_Input_

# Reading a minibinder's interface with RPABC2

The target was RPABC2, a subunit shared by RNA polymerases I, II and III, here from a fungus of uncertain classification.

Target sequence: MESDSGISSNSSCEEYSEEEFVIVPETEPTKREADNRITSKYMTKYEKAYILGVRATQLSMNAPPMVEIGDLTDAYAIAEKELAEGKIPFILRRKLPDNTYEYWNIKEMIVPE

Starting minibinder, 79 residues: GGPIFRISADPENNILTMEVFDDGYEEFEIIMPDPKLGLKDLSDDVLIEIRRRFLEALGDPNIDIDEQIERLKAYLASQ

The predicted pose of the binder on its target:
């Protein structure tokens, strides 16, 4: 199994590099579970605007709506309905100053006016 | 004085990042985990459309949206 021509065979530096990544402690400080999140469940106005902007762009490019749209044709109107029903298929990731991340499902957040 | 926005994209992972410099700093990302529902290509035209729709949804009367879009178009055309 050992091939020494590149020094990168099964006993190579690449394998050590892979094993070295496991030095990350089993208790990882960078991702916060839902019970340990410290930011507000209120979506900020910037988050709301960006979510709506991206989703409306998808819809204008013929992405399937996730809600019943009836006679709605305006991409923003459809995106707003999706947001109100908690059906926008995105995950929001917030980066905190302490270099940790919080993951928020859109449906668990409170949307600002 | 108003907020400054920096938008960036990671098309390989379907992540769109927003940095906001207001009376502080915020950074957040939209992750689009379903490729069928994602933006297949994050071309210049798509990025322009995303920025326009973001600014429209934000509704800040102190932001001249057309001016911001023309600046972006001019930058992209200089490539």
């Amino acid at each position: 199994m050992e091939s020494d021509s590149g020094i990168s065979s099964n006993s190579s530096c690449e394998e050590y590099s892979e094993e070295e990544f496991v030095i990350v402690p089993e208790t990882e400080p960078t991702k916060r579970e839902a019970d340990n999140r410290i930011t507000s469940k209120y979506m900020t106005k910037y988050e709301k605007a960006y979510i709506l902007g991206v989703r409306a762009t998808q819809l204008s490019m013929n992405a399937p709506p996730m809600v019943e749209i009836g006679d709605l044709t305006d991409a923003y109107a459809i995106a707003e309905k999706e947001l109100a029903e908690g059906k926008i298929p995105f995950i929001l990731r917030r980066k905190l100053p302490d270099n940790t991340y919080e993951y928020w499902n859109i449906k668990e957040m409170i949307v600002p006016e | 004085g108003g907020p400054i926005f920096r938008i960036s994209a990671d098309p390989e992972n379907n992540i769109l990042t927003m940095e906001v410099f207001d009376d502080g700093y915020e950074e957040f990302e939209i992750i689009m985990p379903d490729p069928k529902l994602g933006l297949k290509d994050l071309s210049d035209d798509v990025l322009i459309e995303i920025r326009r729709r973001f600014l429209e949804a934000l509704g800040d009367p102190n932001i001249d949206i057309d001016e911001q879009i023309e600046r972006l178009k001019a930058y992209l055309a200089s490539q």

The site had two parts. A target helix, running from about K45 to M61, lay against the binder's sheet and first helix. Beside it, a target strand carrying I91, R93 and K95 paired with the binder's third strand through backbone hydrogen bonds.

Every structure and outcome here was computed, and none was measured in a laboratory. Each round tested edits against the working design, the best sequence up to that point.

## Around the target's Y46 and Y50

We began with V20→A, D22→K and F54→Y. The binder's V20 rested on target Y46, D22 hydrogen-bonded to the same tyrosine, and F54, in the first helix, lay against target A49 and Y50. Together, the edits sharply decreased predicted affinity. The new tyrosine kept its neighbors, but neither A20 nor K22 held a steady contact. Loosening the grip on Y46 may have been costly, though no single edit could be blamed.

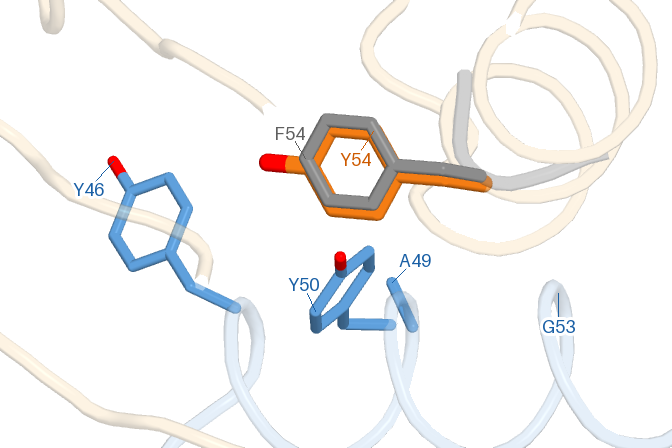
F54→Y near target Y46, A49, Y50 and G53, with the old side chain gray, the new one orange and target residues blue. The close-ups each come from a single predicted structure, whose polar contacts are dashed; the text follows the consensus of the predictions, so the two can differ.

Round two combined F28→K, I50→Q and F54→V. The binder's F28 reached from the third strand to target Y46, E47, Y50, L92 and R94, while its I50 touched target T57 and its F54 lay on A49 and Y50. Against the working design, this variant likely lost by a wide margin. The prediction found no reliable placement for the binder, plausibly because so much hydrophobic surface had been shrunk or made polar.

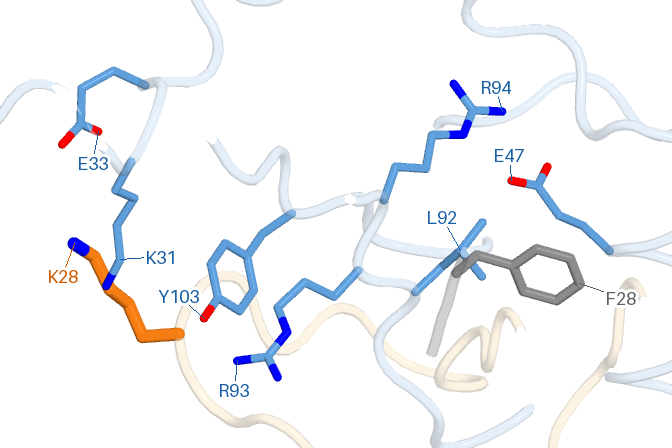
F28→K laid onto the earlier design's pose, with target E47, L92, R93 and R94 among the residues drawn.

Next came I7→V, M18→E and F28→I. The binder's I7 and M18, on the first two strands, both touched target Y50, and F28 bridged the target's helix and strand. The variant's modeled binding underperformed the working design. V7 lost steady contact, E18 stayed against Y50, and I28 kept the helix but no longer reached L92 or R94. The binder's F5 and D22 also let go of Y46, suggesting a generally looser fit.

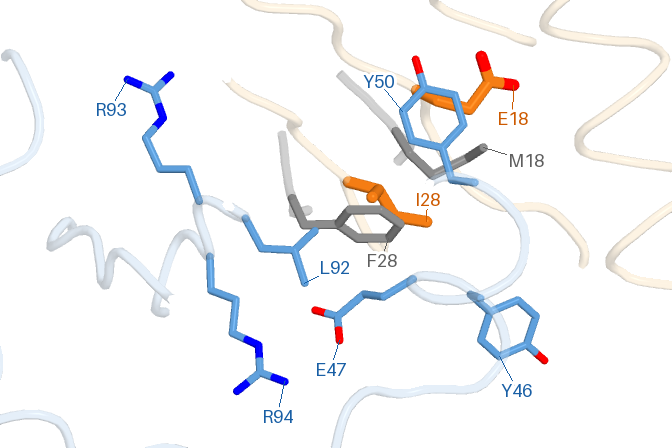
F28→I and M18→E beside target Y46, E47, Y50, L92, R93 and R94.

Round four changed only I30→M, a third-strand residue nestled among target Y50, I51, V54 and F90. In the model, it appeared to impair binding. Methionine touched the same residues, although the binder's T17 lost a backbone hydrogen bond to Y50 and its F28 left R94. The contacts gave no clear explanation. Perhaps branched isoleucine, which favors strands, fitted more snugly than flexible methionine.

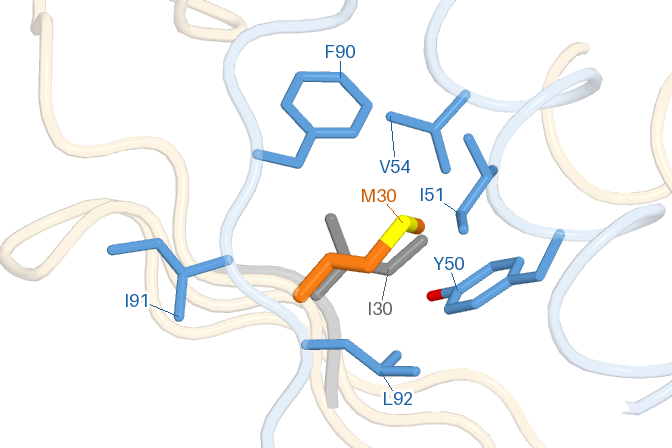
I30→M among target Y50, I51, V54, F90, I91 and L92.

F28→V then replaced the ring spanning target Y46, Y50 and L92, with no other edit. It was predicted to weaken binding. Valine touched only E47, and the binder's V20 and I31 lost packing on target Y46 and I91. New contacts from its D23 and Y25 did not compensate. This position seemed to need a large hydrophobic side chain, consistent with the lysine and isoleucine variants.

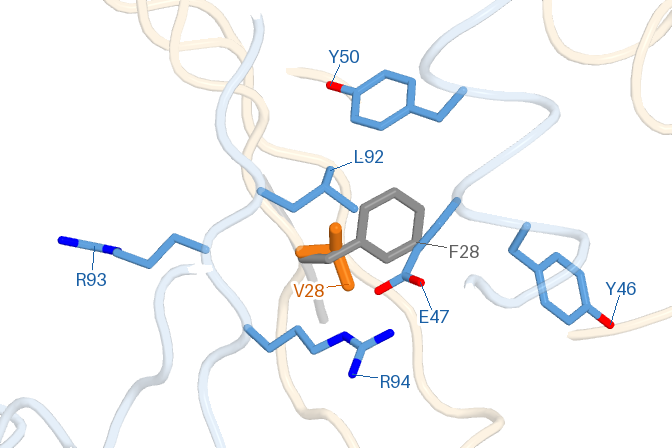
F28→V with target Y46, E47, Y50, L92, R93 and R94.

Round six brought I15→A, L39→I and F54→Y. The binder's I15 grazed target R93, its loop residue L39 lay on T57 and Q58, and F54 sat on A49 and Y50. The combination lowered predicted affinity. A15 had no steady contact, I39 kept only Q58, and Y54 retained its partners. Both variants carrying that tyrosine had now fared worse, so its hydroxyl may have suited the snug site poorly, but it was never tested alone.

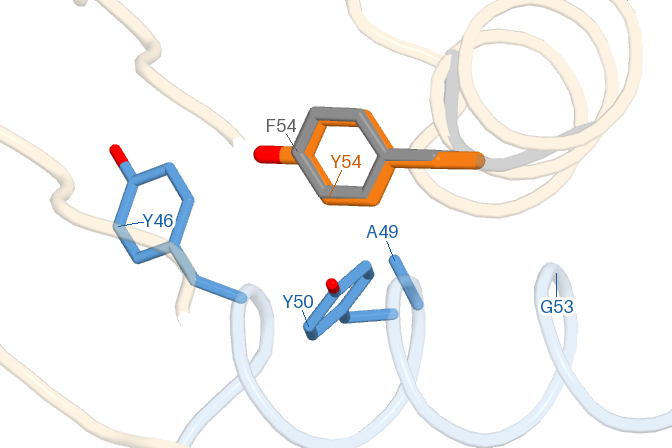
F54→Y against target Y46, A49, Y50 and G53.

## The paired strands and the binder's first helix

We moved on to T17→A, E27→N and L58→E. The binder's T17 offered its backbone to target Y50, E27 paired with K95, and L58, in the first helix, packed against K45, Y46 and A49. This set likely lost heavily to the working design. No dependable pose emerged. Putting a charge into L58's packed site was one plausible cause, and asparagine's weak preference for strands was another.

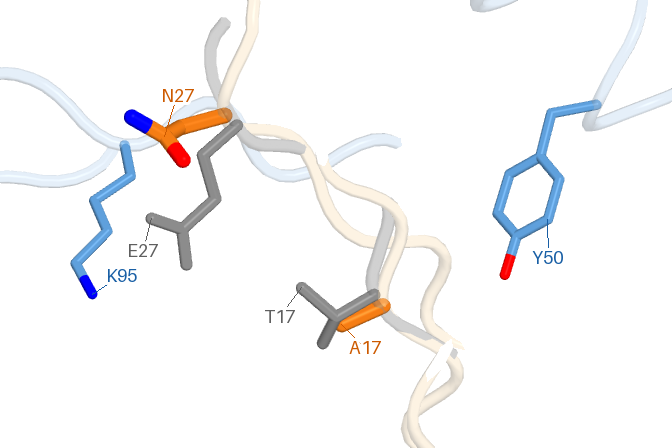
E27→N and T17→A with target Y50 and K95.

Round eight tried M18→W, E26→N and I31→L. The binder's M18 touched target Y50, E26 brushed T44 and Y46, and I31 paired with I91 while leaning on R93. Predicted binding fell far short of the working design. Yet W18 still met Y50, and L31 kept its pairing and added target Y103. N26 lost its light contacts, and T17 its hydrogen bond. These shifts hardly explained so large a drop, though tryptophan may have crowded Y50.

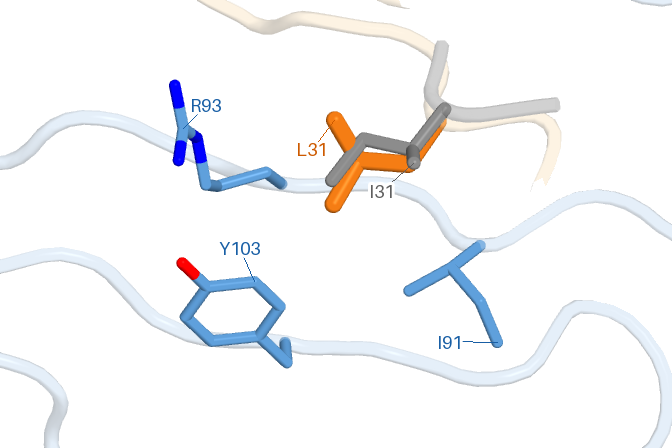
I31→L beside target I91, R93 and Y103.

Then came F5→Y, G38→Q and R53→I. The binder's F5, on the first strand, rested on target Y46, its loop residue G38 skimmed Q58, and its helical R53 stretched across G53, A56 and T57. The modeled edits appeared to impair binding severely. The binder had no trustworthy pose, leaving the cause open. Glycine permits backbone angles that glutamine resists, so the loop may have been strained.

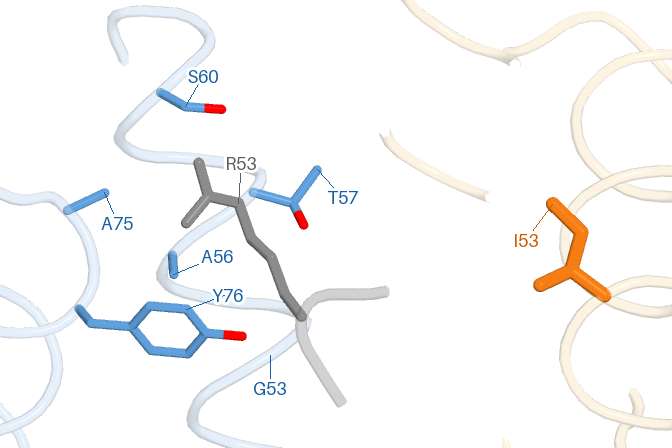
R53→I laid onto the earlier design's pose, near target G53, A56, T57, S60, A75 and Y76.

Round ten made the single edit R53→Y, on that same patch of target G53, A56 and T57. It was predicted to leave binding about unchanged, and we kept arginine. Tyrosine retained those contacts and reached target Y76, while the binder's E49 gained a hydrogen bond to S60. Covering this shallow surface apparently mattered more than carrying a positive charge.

_Problem statement_
Starting at the line with "Round six brought" and finishing at the line with "## The paired", copy the material above exactly, both lines included. Nothing else goes in, and no pictures.

_Result below_
Round six brought I15→A, L39→I and F54→Y. The binder's I15 grazed target R93, its loop residue L39 lay on T57 and Q58, and F54 sat on A49 and Y50. The combination lowered predicted affinity. A15 had no steady contact, I39 kept only Q58, and Y54 retained its partners. Both variants carrying that tyrosine had now fared worse, so its hydroxyl may have suited the snug site poorly, but it was never tested alone.

F54→Y against target Y46, A49, Y50 and G53.

## The paired strands and the binder's first helix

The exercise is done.